Data entries:
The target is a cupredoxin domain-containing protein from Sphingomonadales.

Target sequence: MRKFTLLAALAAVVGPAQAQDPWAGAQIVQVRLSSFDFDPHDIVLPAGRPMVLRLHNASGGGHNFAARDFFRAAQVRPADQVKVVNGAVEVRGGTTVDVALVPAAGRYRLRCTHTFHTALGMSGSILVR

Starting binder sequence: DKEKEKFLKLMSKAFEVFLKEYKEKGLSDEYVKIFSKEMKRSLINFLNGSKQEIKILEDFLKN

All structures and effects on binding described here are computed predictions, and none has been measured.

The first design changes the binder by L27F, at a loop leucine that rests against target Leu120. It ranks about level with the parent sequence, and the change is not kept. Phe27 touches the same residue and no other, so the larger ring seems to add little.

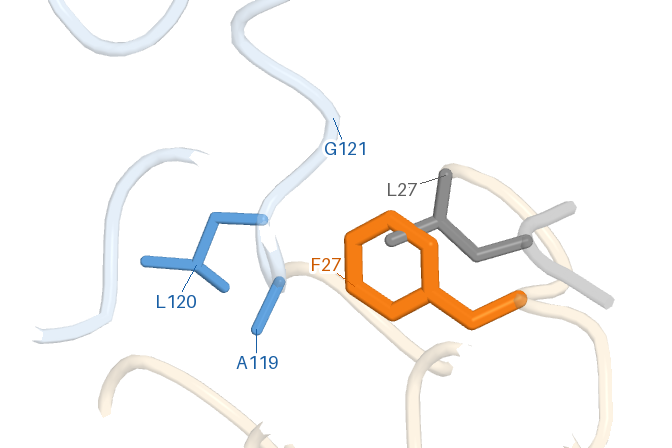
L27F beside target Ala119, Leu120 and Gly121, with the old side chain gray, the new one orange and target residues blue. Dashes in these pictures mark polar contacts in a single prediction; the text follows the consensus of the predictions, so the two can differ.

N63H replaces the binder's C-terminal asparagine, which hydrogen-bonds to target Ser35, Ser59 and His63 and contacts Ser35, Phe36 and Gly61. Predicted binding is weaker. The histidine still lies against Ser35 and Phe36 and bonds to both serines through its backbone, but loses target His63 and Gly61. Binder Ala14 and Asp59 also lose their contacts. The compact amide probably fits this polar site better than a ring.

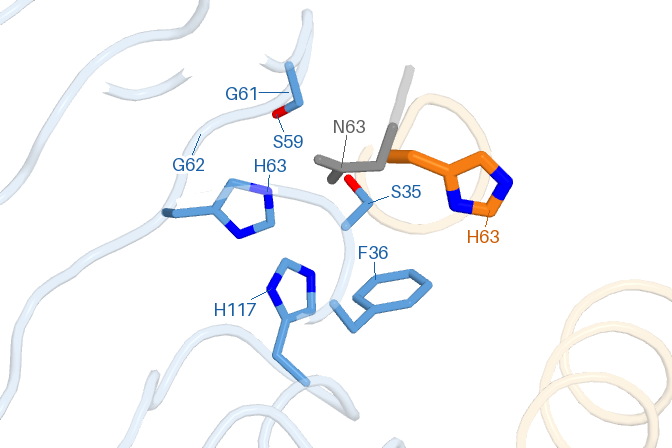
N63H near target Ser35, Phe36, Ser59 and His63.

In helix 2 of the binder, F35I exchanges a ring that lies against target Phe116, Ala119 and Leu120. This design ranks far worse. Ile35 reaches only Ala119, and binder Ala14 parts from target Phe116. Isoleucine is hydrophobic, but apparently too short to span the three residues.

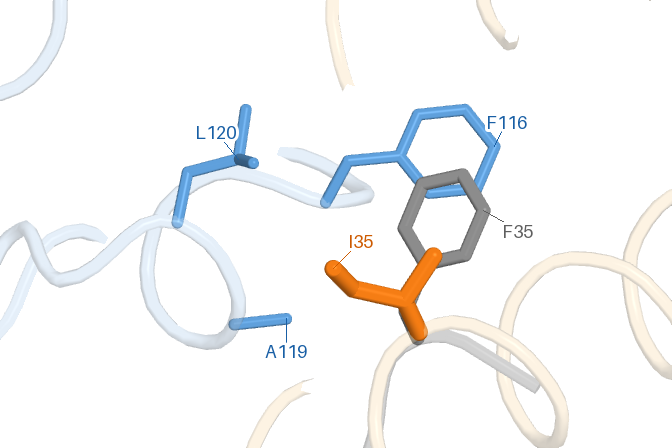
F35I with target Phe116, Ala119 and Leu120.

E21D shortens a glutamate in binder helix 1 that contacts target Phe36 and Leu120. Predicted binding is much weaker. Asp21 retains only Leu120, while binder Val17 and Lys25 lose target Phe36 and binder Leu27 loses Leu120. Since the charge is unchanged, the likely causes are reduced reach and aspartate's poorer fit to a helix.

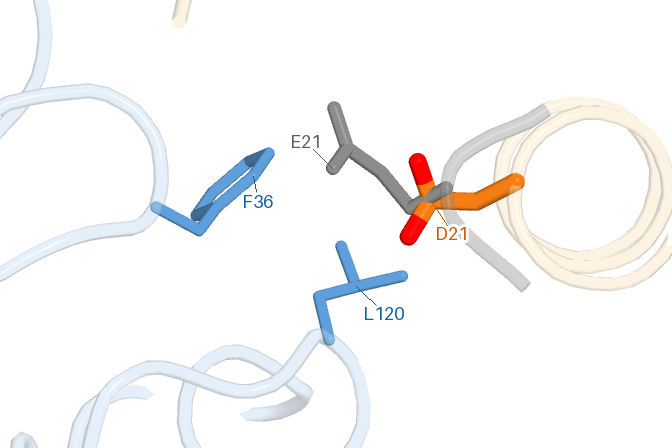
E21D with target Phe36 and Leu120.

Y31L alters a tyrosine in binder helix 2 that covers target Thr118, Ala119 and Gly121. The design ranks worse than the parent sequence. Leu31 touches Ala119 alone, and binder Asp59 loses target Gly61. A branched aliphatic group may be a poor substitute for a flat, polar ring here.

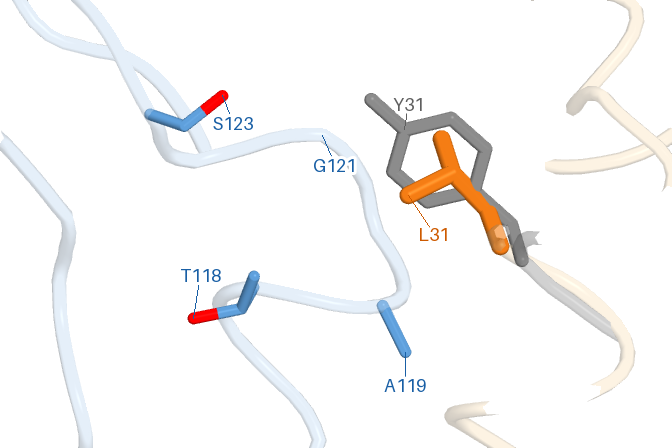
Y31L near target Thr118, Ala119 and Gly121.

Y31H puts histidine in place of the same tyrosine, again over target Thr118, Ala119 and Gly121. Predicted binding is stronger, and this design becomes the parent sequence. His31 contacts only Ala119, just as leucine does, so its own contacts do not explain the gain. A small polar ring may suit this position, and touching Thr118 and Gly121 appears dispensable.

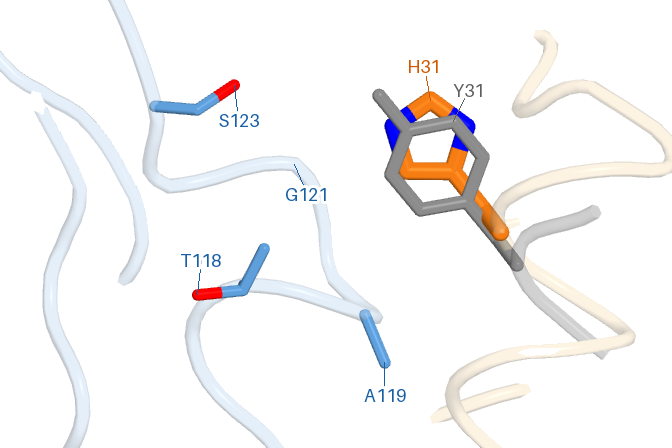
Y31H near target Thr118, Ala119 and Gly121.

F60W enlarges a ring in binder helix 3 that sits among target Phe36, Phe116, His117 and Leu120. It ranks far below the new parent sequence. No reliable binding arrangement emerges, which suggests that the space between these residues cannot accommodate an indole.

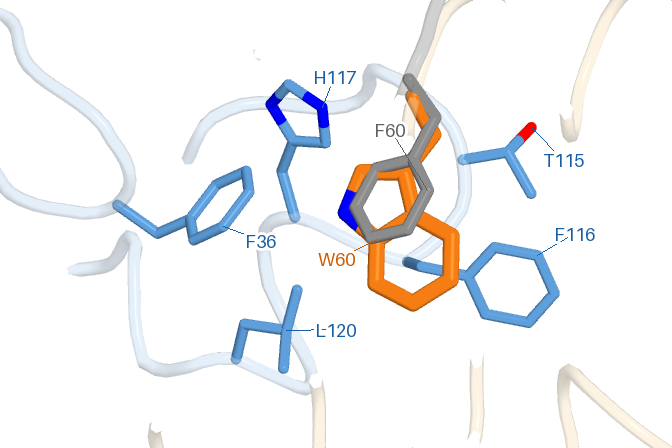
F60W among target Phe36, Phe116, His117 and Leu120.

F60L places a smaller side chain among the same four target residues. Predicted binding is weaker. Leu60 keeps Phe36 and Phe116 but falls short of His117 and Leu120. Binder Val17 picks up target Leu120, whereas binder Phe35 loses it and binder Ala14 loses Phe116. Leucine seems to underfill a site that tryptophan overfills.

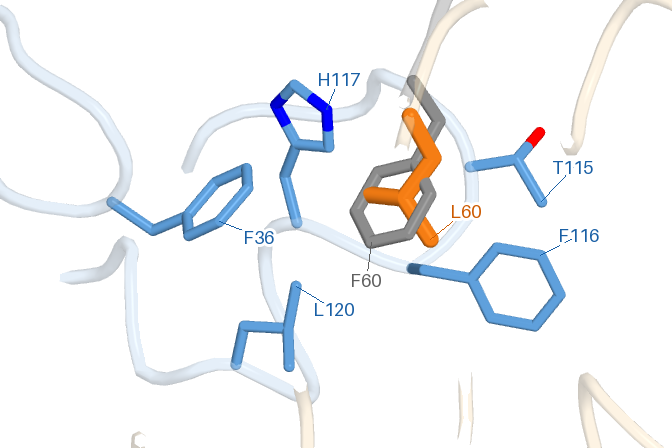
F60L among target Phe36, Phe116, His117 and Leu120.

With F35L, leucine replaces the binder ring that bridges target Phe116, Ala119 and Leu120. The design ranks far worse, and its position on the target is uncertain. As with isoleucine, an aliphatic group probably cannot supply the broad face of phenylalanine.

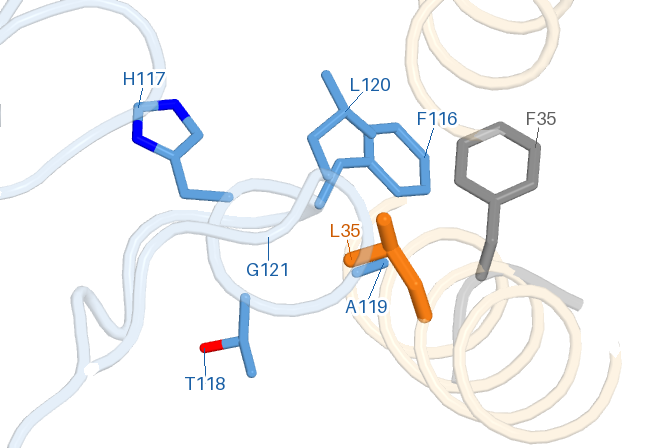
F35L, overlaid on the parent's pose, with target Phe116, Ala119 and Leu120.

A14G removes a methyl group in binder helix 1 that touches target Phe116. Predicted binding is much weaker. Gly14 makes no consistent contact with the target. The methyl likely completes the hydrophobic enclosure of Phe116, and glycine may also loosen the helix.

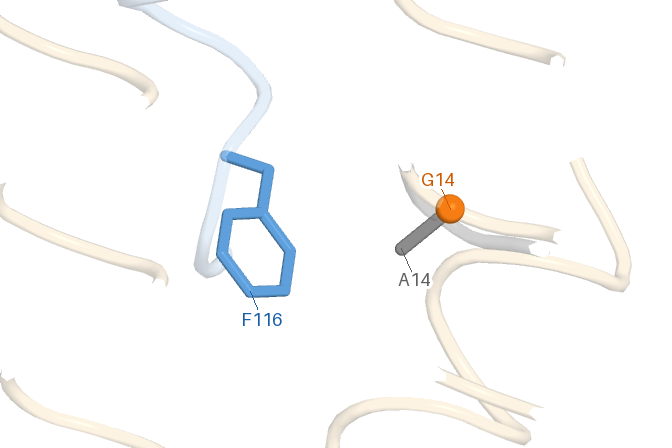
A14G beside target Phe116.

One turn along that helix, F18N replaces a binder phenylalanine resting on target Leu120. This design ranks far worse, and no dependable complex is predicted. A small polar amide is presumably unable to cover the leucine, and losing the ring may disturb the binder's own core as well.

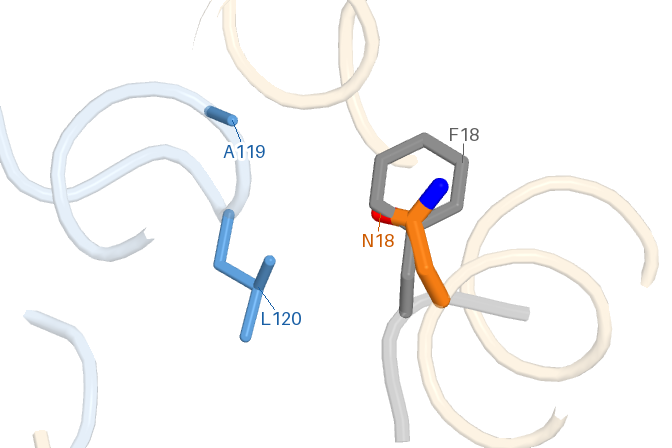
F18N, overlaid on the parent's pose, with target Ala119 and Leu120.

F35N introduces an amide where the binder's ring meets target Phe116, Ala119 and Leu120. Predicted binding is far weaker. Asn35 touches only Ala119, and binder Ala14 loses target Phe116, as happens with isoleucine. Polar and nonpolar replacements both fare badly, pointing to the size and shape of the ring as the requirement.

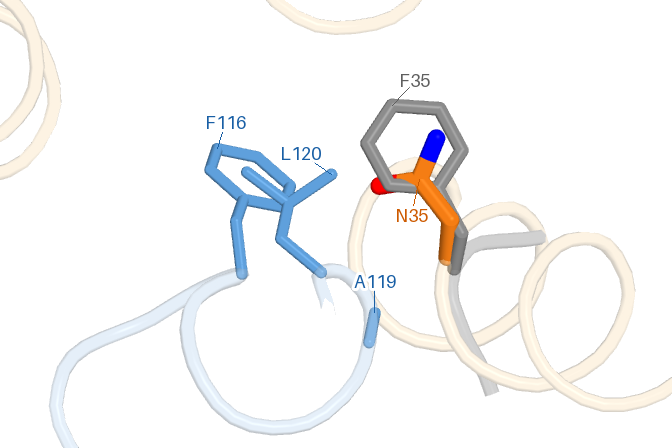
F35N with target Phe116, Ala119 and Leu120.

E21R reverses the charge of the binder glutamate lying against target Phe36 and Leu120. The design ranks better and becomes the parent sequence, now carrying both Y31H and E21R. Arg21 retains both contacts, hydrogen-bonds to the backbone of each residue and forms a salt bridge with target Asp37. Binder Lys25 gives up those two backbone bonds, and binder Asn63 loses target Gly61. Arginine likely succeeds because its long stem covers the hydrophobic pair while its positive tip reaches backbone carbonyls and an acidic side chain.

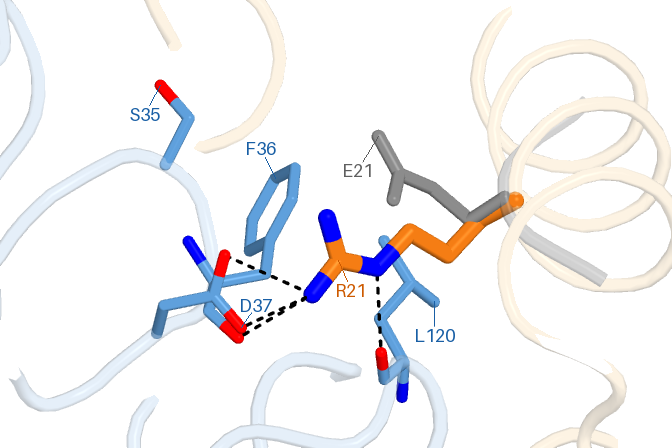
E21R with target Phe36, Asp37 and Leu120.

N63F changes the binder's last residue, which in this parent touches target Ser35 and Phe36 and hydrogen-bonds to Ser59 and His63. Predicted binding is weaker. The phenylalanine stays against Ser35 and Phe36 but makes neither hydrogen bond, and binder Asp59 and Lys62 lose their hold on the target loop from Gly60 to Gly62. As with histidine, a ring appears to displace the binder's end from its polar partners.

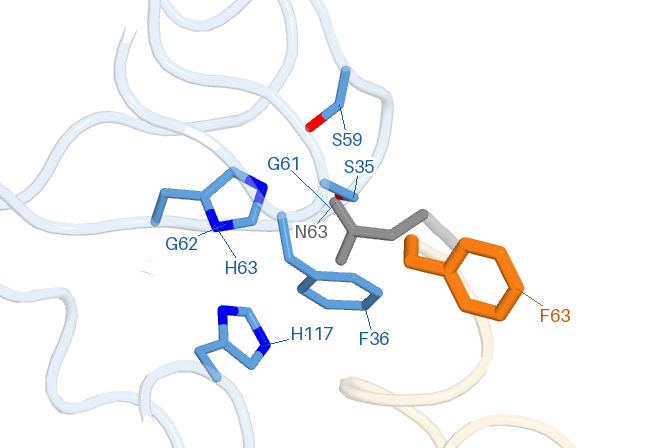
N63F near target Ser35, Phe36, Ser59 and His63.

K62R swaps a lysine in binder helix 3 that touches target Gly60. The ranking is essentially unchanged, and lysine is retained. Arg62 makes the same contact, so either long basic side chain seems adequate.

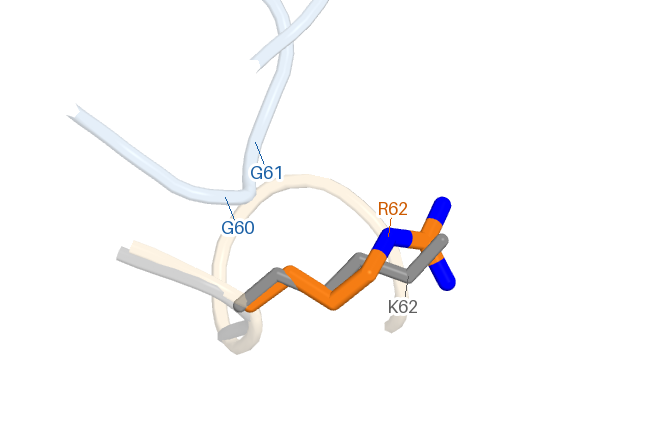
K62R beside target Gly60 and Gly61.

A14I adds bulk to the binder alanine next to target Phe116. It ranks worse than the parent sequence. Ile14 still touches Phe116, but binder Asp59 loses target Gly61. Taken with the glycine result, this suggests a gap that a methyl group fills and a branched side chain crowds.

• _Activity_
From the entries above, extract each line containing "covers".

• _Your solution_
Y31L alters a tyrosine in binder helix 2 that covers target Thr118, Ala119 and Gly121. The design ranks worse than the parent sequence. Leu31 touches Ala119 alone, and binder Asp59 loses target Gly61. A branched aliphatic group may be a poor substitute for a flat, polar ring here.
E21R reverses the charge of the binder glutamate lying against target Phe36 and Leu120. The design ranks better and becomes the parent sequence, now carrying both Y31H and E21R. Arg21 retains both contacts, hydrogen-bonds to the backbone of each residue and forms a salt bridge with target Asp37. Binder Lys25 gives up those two backbone bonds, and binder Asn63 loses target Gly61. Arginine likely succeeds because its long stem covers the hydrophobic pair while its positive tip reaches backbone carbonyls and an acidic side chain.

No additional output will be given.